> _Problem to solve_
Under this line are the records; write out word for word the part that begins at the line containing "W98L with target Glu82, Met85 and Ser86." and ends at the line containing "Interviewer: CDR3's Gly106", and no more.

________________________

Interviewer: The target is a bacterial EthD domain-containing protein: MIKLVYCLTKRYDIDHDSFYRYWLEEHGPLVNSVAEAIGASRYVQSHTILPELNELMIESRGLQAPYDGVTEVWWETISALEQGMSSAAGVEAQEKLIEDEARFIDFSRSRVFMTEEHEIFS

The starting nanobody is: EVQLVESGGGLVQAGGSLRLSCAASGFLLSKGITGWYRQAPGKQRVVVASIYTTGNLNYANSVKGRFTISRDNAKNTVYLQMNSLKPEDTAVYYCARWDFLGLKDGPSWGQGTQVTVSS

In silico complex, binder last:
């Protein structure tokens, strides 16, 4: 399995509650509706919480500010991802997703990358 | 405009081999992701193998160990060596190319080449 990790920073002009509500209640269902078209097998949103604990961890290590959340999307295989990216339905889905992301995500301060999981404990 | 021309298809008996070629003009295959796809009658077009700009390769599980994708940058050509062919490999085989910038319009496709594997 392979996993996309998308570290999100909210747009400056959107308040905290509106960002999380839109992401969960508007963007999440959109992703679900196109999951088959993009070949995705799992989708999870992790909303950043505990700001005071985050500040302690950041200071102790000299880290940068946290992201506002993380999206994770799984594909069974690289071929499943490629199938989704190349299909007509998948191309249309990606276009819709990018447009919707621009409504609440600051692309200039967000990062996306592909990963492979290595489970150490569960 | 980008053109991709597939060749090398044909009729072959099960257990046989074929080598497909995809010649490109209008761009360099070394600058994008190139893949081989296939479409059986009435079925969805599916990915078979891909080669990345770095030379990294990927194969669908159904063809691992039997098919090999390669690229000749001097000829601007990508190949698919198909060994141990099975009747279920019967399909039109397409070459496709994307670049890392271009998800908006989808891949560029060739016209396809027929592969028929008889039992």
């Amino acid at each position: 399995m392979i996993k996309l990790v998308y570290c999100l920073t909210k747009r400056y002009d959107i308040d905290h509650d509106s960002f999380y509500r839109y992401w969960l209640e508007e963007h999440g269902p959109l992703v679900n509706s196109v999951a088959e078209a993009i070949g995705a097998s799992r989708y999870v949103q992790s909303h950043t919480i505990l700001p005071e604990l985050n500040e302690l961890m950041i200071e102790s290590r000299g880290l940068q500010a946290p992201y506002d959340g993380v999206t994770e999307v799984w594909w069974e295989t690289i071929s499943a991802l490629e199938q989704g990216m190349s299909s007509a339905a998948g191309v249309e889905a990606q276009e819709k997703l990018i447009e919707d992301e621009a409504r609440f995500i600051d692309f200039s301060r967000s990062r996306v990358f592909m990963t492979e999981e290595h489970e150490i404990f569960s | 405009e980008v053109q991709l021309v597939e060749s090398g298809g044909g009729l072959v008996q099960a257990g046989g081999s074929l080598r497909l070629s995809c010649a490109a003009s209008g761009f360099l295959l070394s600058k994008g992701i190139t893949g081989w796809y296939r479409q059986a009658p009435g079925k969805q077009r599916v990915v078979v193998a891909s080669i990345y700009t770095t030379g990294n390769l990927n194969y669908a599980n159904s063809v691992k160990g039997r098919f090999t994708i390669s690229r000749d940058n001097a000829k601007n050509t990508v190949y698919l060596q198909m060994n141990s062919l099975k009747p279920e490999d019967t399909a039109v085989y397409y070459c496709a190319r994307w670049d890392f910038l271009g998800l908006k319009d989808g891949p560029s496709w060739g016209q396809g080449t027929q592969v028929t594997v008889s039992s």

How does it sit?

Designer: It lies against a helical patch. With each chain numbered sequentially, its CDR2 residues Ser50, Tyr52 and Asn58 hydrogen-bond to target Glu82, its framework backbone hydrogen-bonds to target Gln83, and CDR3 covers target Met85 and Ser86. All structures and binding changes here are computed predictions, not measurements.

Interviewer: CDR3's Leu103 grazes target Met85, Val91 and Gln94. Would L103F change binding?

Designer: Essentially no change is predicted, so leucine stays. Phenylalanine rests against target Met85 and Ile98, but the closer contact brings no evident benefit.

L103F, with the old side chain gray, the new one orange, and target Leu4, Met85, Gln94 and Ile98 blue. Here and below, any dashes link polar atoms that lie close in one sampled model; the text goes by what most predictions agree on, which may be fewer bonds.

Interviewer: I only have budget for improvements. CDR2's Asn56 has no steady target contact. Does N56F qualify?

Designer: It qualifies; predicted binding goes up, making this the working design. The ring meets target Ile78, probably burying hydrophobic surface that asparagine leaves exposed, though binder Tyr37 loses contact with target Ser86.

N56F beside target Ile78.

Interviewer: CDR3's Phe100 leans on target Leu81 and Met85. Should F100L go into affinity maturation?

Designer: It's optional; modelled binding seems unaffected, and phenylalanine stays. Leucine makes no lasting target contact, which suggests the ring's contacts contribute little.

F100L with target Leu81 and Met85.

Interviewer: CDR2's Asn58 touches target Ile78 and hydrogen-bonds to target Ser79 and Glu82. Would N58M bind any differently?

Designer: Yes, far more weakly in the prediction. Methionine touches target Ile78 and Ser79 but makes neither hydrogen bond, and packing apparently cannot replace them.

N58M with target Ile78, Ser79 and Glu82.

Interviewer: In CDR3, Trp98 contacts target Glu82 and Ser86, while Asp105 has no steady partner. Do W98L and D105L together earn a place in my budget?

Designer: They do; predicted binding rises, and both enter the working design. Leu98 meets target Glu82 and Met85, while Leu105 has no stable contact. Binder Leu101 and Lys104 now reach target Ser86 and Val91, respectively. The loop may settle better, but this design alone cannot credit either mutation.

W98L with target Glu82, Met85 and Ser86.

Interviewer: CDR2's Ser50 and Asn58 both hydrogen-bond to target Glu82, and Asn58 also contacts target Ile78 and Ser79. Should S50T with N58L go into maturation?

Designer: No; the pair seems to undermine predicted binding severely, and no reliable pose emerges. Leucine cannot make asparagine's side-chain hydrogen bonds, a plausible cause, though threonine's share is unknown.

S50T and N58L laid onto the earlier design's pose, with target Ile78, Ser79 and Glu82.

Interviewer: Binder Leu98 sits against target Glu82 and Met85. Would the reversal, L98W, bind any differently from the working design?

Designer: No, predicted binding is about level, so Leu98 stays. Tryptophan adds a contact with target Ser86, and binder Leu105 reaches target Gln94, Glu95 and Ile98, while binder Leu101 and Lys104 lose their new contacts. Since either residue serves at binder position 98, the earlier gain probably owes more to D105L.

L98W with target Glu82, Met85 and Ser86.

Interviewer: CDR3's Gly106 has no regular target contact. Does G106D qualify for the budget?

________________________

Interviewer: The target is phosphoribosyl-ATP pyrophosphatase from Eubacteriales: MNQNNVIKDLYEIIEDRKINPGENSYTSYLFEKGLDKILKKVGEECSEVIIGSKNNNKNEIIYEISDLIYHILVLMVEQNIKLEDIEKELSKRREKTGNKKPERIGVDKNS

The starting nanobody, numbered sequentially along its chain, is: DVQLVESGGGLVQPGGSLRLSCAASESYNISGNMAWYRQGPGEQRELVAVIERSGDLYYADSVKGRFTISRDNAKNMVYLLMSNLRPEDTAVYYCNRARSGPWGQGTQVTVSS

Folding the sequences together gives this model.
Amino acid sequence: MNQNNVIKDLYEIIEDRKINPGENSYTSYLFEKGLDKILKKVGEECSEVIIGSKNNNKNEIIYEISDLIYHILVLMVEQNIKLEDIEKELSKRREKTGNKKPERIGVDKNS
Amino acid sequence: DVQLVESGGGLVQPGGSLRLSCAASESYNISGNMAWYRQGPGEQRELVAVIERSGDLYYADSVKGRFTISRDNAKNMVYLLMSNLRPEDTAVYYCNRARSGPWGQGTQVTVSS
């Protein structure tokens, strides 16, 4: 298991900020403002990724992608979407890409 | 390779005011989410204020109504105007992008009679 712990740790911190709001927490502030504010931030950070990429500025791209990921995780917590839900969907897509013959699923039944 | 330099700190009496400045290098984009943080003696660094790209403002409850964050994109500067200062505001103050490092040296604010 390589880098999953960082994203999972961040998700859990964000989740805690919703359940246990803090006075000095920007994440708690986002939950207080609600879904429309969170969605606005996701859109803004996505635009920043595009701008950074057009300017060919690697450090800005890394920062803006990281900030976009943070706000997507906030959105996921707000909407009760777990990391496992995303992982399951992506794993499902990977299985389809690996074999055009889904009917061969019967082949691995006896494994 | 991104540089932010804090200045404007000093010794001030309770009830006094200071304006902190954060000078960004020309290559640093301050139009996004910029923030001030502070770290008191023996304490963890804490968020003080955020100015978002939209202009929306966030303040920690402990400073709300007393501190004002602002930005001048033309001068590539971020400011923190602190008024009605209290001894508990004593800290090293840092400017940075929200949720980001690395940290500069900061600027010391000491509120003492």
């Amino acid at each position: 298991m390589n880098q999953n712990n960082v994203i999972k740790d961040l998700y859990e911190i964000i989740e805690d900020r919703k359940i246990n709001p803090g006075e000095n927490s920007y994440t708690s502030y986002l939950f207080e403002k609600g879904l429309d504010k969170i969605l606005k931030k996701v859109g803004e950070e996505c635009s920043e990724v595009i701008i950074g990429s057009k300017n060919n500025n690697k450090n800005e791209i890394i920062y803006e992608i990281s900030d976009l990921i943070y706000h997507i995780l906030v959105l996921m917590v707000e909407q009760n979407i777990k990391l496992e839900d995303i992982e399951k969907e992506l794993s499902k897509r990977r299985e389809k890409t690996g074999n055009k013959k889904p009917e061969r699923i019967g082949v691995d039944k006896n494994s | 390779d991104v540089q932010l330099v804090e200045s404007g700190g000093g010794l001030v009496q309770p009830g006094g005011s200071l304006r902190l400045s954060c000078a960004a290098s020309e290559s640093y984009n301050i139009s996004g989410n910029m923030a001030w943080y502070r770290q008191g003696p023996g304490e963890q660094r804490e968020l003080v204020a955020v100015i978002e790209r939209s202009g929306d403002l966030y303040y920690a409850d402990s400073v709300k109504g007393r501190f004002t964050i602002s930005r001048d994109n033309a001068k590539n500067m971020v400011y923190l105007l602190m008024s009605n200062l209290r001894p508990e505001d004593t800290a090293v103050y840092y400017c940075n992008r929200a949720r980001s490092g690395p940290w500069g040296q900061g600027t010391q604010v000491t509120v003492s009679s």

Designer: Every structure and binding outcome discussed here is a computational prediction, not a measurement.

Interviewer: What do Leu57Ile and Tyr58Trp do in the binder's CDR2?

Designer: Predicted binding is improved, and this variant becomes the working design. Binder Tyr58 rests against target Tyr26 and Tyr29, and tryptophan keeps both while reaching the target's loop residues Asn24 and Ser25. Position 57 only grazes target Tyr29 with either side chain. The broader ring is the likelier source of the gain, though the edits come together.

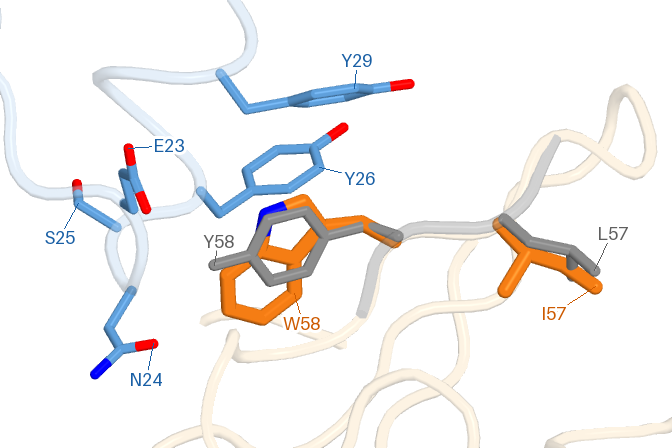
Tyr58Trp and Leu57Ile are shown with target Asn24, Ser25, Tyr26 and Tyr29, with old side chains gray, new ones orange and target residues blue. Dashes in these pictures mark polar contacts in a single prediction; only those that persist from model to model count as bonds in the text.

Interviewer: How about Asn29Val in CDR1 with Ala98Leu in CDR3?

________________________

> _Expected answer_
W98L with target Glu82, Met85 and Ser86.

Interviewer: CDR2's Ser50 and Asn58 both hydrogen-bond to target Glu82, and Asn58 also contacts target Ile78 and Ser79. Should S50T with N58L go into maturation?

Designer: No; the pair seems to undermine predicted binding severely, and no reliable pose emerges. Leucine cannot make asparagine's side-chain hydrogen bonds, a plausible cause, though threonine's share is unknown.

S50T and N58L laid onto the earlier design's pose, with target Ile78, Ser79 and Glu82.

Interviewer: Binder Leu98 sits against target Glu82 and Met85. Would the reversal, L98W, bind any differently from the working design?

Designer: No, predicted binding is about level, so Leu98 stays. Tryptophan adds a contact with target Ser86, and binder Leu105 reaches target Gln94, Glu95 and Ile98, while binder Leu101 and Lys104 lose their new contacts. Since either residue serves at binder position 98, the earlier gain probably owes more to D105L.

L98W with target Glu82, Met85 and Ser86.

Interviewer: CDR3's Gly106 has no regular target contact. Does G106D qualify for the budget?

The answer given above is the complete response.